Pay attention to the Trees in this Painting not the Dinosaurs (art by Jon Taylor)

This ability to live through any condition helped the conifers get through the greatest mass extinction in life’s history—The Permian–Triassic (P–Tr) extinction event, (known to paleontologists as “the Great Dying”).  Thereafter, throughout the Mesozoic they were the dominant land plants (along with cycads and ginkgos which had evolved at about the same time).  The Mesozoic saw the greatest diversity of conifers ever—the age of dinosaurs could just as well be called the age of conifers.  Huge heard of sauropods grazed on vast swaths of exotic conifers. Beneath these strange sprawling forests, the carnosaurs hunted, the early birds glided through endless green canyons, and the desperate little mammals darted out to grab and hoard the pine nuts of the time.

The Great Boreal Forests of Canada (photo by Chad Delany)

Although flowering plants rapidly came to prominence towards the end of the Cretaceous and have since become the most diverse plants, today’s conifers are not in any way anachronisms or primitive also-rans.  They still out-compete the flowering trees in cold areas and in dry areas.

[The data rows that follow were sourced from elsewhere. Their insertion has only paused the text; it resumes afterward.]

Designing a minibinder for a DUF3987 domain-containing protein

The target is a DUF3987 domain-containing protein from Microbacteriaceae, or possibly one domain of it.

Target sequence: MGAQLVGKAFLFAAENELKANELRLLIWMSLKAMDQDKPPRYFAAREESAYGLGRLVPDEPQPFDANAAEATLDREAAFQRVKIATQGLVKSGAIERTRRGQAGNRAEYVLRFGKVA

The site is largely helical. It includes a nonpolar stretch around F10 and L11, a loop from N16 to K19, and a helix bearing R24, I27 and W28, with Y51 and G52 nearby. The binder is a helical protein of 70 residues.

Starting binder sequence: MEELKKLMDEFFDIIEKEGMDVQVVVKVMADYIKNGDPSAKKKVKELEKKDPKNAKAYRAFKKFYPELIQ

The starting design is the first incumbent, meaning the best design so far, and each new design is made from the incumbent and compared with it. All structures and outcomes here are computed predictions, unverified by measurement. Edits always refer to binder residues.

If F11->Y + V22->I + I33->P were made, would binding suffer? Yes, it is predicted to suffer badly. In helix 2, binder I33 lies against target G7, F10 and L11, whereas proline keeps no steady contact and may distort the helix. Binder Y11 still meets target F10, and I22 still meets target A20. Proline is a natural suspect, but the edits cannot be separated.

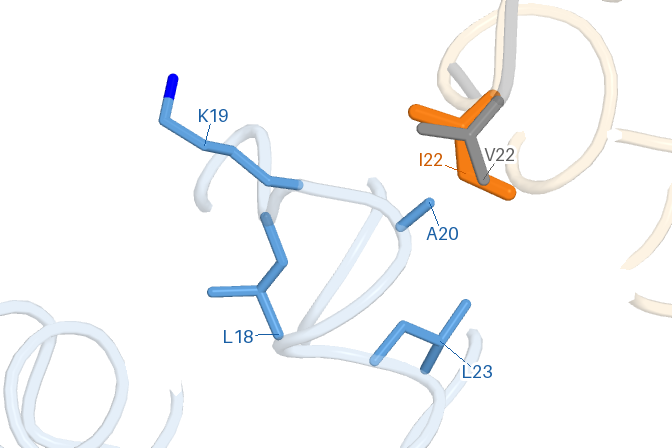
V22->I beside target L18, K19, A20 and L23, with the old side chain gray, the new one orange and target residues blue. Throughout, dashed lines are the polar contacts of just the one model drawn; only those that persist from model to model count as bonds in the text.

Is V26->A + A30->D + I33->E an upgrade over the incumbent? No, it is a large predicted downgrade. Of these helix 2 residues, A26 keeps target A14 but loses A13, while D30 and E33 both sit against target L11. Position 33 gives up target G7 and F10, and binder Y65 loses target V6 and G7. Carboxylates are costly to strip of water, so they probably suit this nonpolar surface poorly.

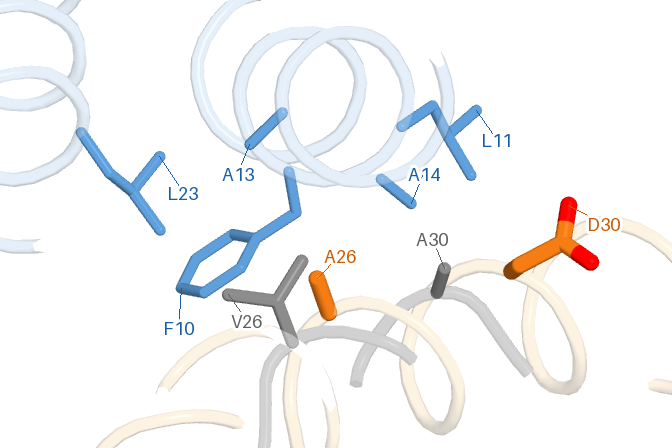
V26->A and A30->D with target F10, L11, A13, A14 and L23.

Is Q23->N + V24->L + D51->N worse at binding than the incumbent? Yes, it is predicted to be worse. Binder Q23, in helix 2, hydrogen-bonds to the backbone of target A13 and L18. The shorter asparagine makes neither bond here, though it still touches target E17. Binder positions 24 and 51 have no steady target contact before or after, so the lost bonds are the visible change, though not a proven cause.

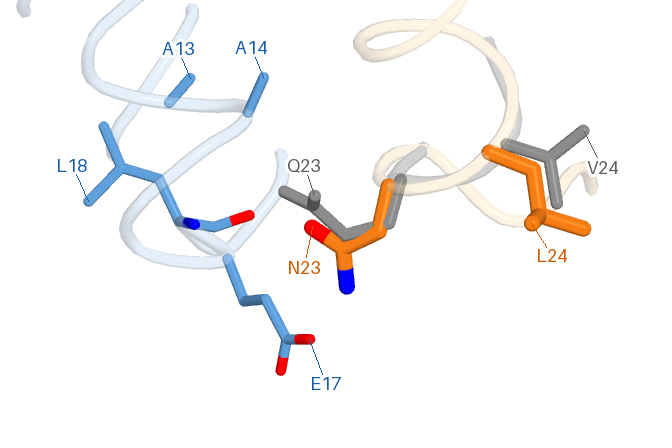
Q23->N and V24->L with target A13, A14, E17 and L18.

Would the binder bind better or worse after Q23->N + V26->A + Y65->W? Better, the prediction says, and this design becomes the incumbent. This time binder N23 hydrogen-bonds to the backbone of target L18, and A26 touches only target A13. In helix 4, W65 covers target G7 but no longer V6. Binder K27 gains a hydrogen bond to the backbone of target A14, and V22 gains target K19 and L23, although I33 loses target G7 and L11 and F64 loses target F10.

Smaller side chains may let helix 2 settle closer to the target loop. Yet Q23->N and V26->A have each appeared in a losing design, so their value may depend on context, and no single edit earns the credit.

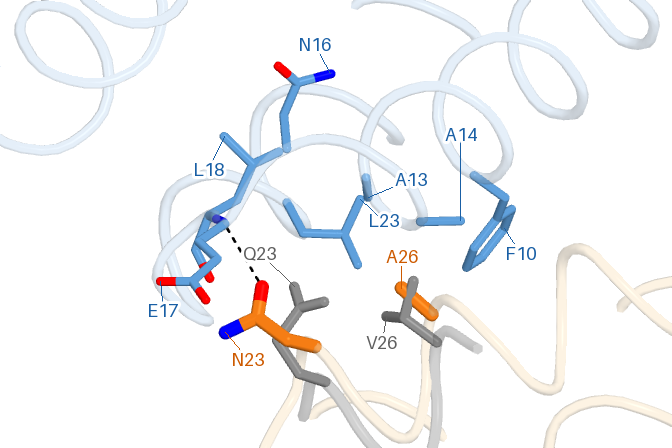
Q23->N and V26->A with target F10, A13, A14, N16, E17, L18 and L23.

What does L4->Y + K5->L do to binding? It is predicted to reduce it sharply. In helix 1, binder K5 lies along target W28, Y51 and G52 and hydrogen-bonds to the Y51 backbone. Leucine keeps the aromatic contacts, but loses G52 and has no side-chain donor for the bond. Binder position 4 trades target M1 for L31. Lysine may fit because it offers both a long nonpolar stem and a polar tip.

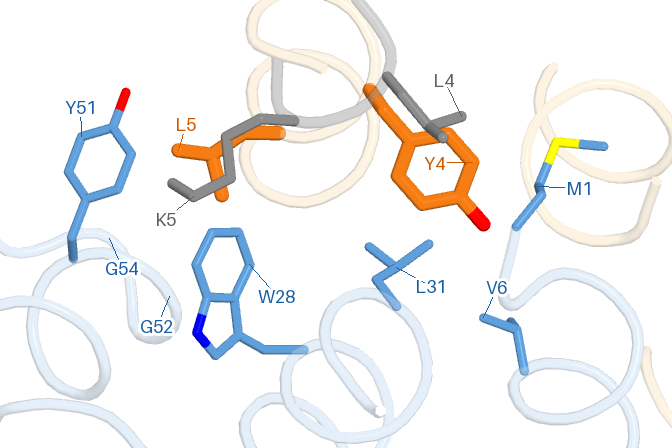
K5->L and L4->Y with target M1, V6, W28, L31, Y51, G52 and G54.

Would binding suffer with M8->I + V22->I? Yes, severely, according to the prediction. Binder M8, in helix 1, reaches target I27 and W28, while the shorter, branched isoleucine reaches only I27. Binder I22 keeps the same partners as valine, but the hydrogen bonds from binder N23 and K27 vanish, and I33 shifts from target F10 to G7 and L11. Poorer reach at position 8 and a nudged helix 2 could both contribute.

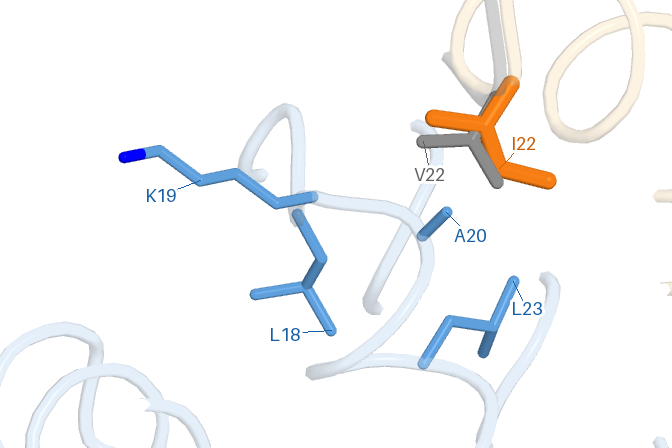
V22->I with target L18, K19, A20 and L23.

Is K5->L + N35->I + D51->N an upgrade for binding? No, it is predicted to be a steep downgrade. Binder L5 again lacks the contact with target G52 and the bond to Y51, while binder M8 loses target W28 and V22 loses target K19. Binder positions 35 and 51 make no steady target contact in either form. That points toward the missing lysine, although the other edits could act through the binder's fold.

Conifers entirely dominate the boreal forests of Asia, Europe, and North America—arguably the largest continuous ecosystem on the planet except for the pelagic ocean.  They form entire strange ecosystems in the Araucaria moist forests of South America—which are relics of the great conifer forests of Antarctica (the southern continent was once a warmer happier place before tectonics and climate shift gradually dragged its inhabitants to frozen death).

Contemporary Araucaria Forest in South America (photo by Garth Lenz)

The largest trees—the sequoias and redwoods–are conifers.  The oldest trees—bristlecone pine trees and clonal Spruces–are conifers (excepting of course the clonal colonies).  Conifers are probably the most commercially important trees since they are fast-growing staples of the pulp and the timber industries. Timber companies sometimes buy up hardwood forests, clear cut the valuable native deciduous trees and plant fast growing pines in their place to harvest for pulp.  In fact all of the Christmas trees which are everywhere around New York come from a similar farming process.  The conifers are nearly everywhere—they have one of the greatest success stories in the history of life.  It is no wonder they are the symbol of life surviving through the winter to come back stronger.  They have done that time and time again through the darkest and driest winters of the eons.